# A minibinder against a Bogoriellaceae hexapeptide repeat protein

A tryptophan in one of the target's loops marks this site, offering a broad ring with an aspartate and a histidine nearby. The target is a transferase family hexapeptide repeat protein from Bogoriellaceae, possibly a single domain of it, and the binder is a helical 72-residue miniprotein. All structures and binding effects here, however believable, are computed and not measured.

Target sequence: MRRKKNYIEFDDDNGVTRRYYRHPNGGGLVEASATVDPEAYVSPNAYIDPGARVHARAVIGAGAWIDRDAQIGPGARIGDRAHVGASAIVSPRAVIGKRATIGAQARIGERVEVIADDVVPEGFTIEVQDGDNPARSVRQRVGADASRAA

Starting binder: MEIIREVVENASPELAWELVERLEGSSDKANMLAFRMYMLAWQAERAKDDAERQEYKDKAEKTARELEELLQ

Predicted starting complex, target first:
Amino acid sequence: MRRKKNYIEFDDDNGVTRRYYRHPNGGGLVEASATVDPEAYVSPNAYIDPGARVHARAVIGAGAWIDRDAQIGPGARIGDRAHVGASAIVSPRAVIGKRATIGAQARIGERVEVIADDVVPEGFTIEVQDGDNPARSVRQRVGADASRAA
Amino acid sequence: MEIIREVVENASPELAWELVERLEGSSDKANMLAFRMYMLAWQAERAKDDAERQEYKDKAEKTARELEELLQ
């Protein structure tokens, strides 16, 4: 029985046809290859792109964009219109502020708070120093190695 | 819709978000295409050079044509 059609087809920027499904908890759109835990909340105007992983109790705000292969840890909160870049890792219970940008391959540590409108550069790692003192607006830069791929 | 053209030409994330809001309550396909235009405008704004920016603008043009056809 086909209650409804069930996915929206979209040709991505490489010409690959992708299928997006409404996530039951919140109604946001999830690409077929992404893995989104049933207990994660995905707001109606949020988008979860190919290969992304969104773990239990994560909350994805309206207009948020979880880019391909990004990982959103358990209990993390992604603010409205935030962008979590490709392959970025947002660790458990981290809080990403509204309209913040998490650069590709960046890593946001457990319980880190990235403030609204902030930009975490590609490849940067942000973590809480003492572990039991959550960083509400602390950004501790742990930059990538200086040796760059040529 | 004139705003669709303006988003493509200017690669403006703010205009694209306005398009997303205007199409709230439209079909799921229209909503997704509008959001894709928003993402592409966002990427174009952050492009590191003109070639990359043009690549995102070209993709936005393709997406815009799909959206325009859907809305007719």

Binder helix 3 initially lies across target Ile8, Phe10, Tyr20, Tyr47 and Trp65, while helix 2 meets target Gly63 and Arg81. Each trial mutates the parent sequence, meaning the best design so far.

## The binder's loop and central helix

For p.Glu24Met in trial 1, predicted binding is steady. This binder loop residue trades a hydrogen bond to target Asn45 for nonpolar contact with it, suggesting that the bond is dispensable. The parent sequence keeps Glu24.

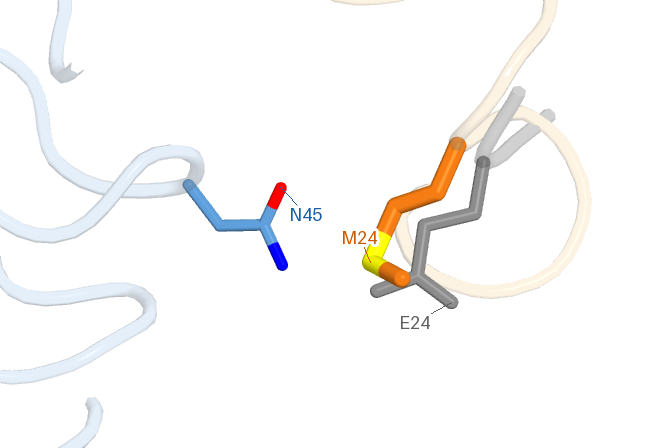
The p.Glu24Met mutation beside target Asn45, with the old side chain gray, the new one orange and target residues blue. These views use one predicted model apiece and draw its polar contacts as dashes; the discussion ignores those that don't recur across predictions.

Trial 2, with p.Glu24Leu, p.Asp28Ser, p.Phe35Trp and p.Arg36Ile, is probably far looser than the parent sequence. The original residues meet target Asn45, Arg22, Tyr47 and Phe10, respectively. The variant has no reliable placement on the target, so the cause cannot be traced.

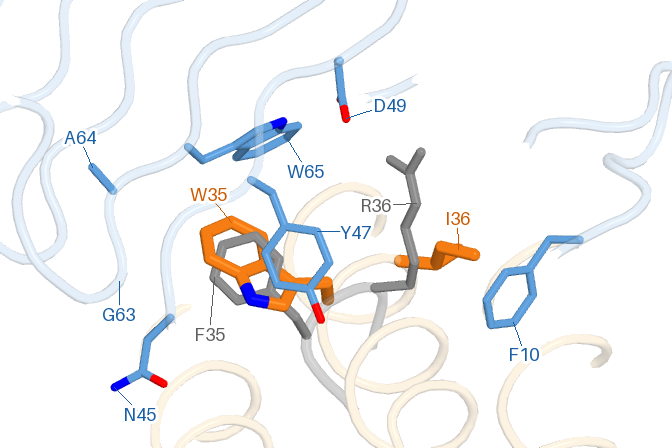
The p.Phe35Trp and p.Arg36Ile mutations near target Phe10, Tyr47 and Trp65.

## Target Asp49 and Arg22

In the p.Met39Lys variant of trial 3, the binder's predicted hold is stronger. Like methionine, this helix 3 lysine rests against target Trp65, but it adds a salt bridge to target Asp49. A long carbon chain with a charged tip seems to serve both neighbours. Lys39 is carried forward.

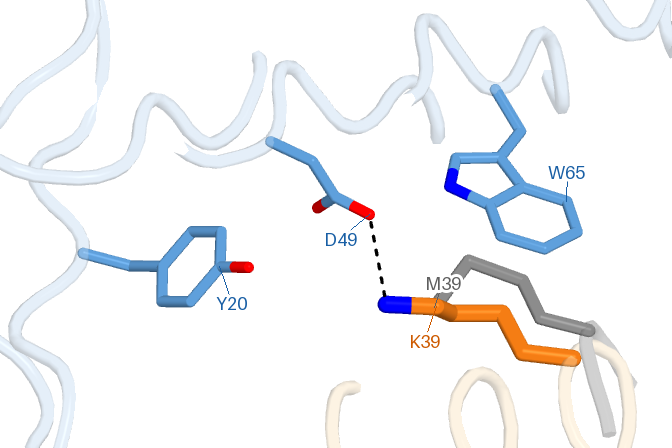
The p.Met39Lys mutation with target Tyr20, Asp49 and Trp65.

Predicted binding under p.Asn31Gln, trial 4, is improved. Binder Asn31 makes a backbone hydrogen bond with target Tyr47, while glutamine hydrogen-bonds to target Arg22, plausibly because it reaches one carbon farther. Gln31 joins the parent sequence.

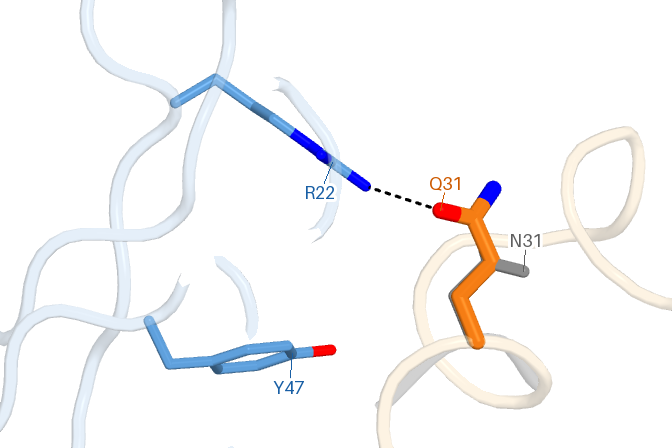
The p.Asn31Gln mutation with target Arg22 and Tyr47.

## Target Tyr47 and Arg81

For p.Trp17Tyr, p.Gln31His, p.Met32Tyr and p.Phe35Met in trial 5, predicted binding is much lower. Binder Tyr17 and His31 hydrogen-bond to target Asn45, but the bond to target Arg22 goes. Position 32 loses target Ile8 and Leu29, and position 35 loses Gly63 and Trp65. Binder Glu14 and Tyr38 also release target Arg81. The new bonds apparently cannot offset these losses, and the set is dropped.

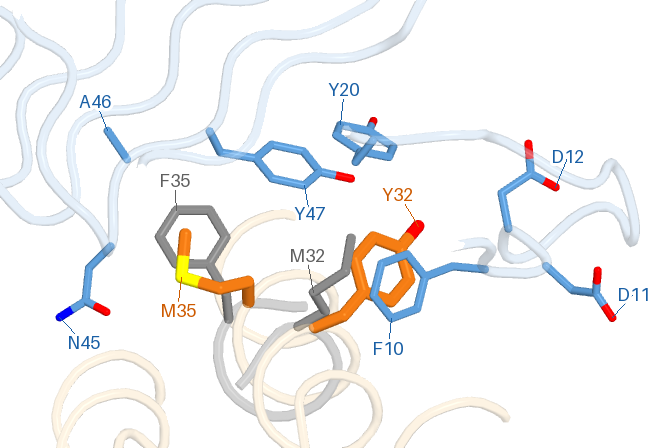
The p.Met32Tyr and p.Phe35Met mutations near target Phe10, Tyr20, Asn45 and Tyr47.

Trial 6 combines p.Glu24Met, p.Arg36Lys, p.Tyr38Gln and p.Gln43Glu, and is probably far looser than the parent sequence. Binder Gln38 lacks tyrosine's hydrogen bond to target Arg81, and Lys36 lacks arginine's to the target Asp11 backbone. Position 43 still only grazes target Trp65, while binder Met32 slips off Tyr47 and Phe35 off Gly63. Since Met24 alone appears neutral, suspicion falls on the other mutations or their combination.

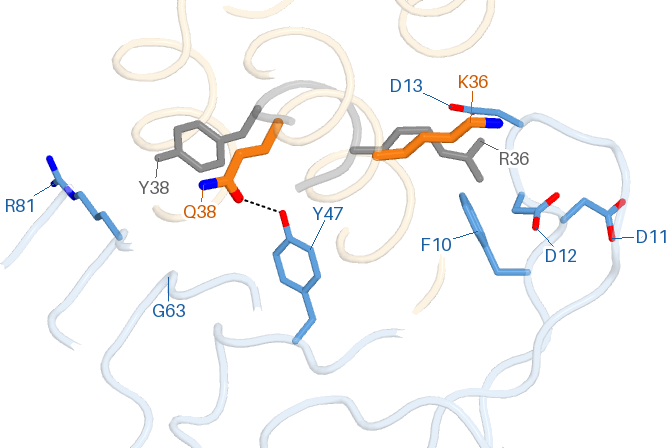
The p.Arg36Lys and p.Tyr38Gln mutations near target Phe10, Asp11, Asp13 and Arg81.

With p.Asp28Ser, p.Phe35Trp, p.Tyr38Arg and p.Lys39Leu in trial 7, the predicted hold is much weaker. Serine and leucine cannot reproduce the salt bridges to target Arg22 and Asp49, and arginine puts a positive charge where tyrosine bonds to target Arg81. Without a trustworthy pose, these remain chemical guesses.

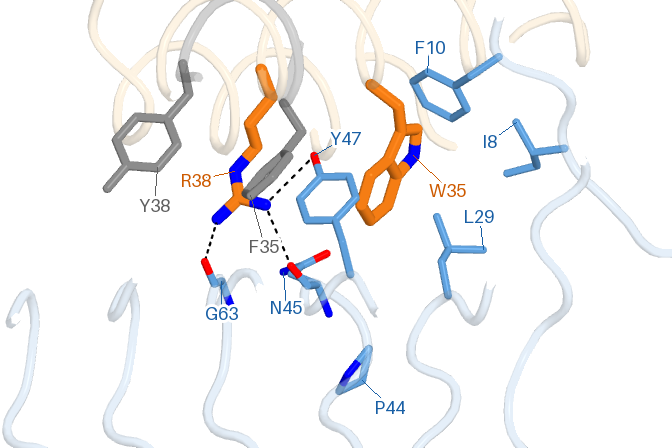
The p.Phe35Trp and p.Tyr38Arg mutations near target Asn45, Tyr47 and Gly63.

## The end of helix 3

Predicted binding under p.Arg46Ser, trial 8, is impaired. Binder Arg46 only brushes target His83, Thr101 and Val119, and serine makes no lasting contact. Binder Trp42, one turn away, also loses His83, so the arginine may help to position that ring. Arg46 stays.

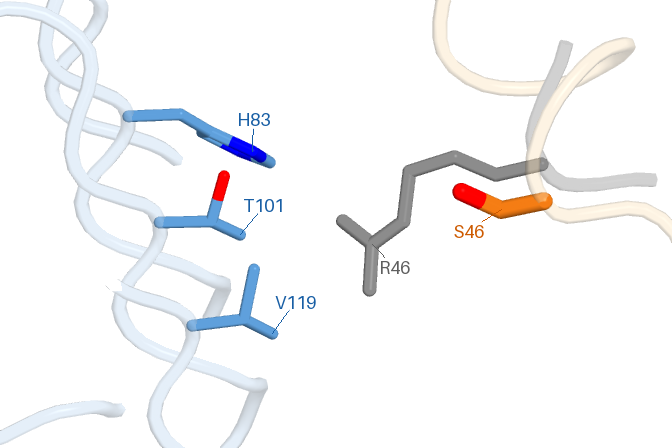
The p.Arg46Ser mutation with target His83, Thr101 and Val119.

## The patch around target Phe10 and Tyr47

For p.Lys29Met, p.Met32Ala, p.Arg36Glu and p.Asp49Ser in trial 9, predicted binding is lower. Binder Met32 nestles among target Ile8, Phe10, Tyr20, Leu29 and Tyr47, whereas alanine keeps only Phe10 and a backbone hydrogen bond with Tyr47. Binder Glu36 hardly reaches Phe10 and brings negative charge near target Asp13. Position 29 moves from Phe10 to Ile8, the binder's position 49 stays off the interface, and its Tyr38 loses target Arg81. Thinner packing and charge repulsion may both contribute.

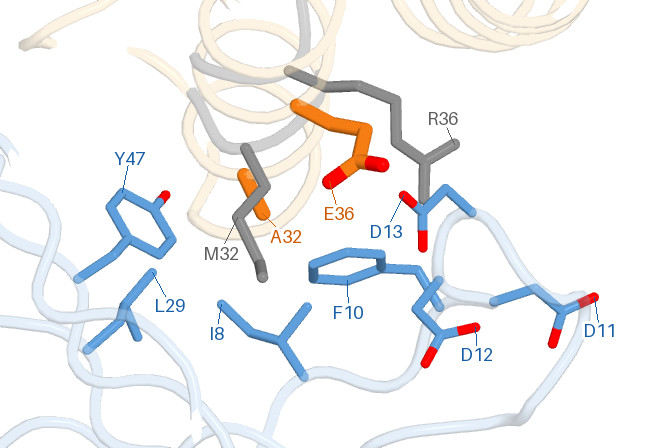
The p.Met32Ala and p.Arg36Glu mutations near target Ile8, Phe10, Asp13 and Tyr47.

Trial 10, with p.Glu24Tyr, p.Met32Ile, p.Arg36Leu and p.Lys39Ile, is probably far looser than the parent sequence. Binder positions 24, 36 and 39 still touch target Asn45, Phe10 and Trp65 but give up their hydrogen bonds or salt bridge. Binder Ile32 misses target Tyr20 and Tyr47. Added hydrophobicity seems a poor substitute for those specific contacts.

++++

• **WHAT YOU SHOULD DO**:
Count how many lines above carry the word "makes". Only the number is required.

• **FINAL ANSWER**:
2